No, we have enough stuff already.
In the lounge for our flight a young couple, white, among all the black faces, each speak to us. They are Cameroonian residents, working in a school in Yaounde, both born in Africa, she speaks with an Illinois accent. Super friendly and offering much info about Cameroon I'm struck again by the reality of actually being somewhere as opposed to  reading the warnings from the state department on the net.
My experience of people everywhere is that they are friendly.  A stern or seemingly unfriendly stare or gaze is often disarmed with a simple hello. And, placing oneself in challenging or compromising situations puts you at risk . Obviously.

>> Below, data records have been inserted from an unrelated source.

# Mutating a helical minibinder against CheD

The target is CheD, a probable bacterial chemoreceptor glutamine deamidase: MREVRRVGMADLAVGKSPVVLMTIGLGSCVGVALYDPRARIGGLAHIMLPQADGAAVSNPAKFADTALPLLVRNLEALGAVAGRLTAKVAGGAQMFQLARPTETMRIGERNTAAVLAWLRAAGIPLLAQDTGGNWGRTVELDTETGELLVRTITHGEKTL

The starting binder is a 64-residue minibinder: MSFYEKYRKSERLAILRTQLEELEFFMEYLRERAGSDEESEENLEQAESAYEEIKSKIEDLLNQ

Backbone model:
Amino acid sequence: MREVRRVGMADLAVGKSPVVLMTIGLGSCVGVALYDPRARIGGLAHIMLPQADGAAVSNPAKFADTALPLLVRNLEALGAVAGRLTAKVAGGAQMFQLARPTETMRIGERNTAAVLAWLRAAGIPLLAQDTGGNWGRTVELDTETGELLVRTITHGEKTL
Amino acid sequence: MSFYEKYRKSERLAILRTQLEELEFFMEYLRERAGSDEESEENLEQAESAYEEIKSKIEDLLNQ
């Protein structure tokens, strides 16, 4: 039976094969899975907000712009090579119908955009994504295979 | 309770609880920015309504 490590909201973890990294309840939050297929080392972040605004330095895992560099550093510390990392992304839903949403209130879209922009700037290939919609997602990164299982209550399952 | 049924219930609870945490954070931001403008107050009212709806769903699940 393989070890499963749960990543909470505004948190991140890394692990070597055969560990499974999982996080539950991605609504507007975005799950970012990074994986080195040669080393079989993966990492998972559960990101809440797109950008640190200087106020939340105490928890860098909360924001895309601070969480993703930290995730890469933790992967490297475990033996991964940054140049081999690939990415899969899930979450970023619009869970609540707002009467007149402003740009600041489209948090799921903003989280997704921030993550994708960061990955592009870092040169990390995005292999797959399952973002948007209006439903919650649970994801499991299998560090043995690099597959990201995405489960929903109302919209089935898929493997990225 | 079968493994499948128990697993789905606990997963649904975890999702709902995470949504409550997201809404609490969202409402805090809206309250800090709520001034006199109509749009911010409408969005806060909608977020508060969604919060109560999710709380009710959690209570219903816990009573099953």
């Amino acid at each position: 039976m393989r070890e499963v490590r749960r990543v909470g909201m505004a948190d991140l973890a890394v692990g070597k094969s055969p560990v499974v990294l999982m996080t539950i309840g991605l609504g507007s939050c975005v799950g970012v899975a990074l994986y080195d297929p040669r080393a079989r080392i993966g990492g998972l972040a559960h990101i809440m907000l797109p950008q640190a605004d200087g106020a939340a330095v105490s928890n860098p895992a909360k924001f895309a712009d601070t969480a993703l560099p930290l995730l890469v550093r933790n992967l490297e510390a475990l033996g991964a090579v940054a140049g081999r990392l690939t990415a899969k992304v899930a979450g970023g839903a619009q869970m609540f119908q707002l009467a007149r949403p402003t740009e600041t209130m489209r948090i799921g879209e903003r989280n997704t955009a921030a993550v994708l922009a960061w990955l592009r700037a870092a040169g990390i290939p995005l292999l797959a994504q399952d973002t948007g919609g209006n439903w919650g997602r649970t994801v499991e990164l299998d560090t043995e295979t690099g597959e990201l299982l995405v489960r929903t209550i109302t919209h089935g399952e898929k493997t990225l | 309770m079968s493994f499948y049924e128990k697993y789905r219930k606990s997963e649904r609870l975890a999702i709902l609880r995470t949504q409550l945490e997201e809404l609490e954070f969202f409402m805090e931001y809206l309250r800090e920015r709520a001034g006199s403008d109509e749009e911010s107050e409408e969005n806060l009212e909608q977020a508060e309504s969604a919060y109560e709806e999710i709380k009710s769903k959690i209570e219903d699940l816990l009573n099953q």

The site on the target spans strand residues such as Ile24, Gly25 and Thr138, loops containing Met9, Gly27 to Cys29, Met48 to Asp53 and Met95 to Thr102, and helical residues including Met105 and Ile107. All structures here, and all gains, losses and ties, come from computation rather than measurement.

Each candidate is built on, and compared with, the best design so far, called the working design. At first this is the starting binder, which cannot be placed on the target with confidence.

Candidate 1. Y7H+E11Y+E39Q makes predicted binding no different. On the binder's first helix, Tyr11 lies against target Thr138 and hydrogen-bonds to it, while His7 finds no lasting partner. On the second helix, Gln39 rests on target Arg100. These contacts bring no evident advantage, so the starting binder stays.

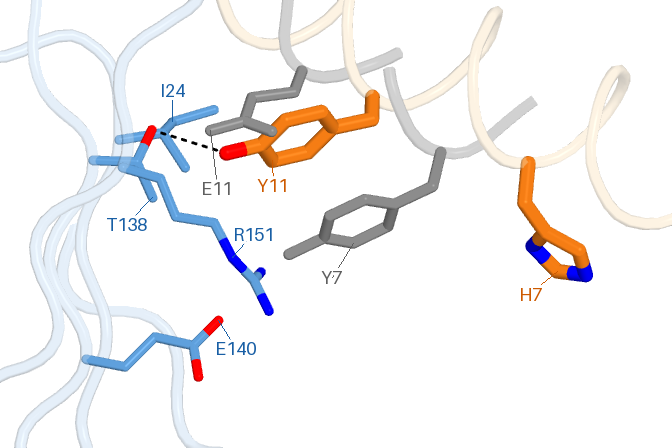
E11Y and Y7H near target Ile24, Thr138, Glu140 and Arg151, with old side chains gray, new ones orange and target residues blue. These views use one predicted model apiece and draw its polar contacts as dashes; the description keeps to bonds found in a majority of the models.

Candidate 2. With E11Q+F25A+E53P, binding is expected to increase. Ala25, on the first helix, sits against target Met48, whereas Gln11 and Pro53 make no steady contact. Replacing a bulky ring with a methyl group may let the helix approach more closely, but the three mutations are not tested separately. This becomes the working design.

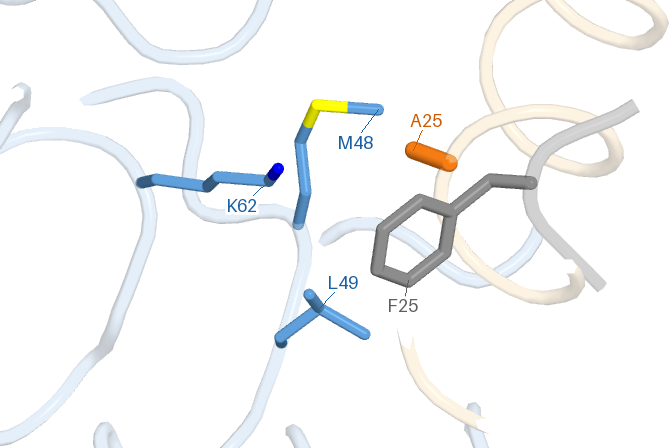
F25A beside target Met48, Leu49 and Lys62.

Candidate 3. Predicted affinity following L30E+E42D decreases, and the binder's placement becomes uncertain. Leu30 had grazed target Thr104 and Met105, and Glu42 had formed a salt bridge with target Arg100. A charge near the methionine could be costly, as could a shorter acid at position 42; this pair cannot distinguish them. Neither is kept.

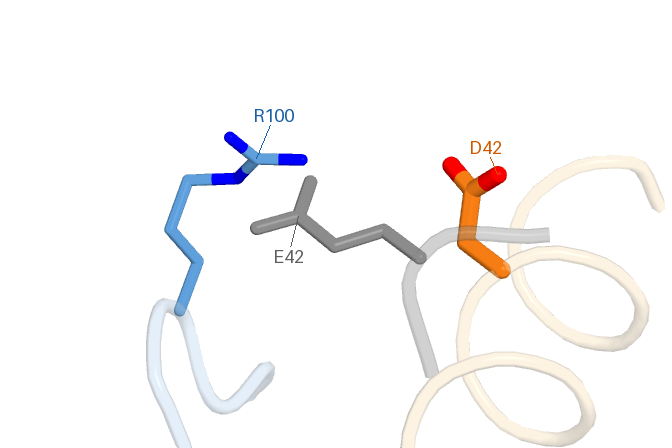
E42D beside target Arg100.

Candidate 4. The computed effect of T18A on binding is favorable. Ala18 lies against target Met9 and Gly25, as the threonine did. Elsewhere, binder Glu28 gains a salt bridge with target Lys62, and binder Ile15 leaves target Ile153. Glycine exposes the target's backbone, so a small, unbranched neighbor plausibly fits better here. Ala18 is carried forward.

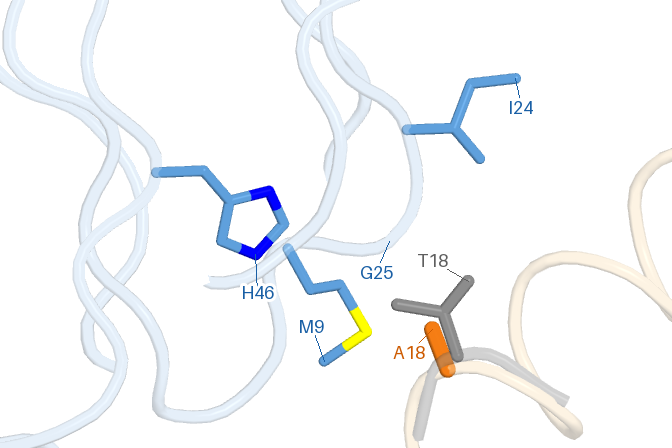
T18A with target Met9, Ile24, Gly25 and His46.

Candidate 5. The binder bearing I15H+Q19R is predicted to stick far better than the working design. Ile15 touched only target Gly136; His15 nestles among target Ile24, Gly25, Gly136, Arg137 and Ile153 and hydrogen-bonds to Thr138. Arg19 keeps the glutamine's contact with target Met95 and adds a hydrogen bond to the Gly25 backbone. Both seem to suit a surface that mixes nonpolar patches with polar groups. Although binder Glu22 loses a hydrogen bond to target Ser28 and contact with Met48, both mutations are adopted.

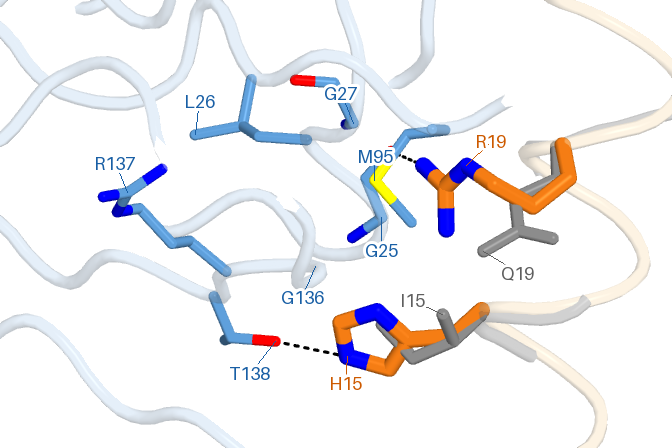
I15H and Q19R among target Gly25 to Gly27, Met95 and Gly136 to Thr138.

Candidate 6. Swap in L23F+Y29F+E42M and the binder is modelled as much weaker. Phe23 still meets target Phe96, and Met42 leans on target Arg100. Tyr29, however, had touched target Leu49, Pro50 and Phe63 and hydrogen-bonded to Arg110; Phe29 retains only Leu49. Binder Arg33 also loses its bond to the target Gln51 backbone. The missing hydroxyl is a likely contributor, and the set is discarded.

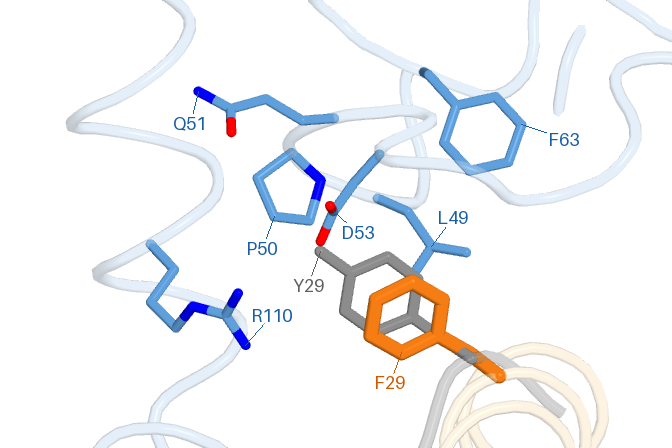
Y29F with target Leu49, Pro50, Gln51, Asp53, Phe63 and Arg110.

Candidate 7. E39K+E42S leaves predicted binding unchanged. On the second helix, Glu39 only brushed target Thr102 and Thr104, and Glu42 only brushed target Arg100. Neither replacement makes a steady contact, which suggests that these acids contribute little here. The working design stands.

On the bus to Bamenda I take a seat at the back so I can sit more comfortably. The guy beside me is huge and intimidating looking. I offer my hand to shake and he shares his trouble sitting in the cramped seats. His two boys perched beside him stare unashamedly at me for most of the trip.

The terrain is a visual feast; dense jungle looks like a lot of trees and undergrowth, the occasional plantation of banana, oil palm or coconut completely engulfed by the vines and miscellaneous greenery that seems to take about a week to reassert itself. Along the road to Yaounde there were smashed (usually front end) abandoned cars about every 5 km interspersed occasionally with trucks like dead animals, their wheels in the air, in the ditches and rolled down the banks. No buses thankfully.
Many of the towns along the way have speed bumps along with disrepair and considerable gaps in the road (pot hole does not begin to describe them) which, depending on how adroitly our driver swerves, has me airborn or looking down at the ground. That and the near misses of passing vehicles drives me to reading my e reader. That is when I'm able to focus on the jerking screen.
When we stop halfway (maybe!)  the food vendors are all over us  Most can speak some English, pidgin and French so we are able to understand... mostly.  Cassava in a long sausage shape, roasted plantain,
a peanut or pistachio paste wrapped in a banana leaf with hot spices and a  small purple eggplant looking fruit I saw in the trees that's roasted then eaten cold. Try and find that at home!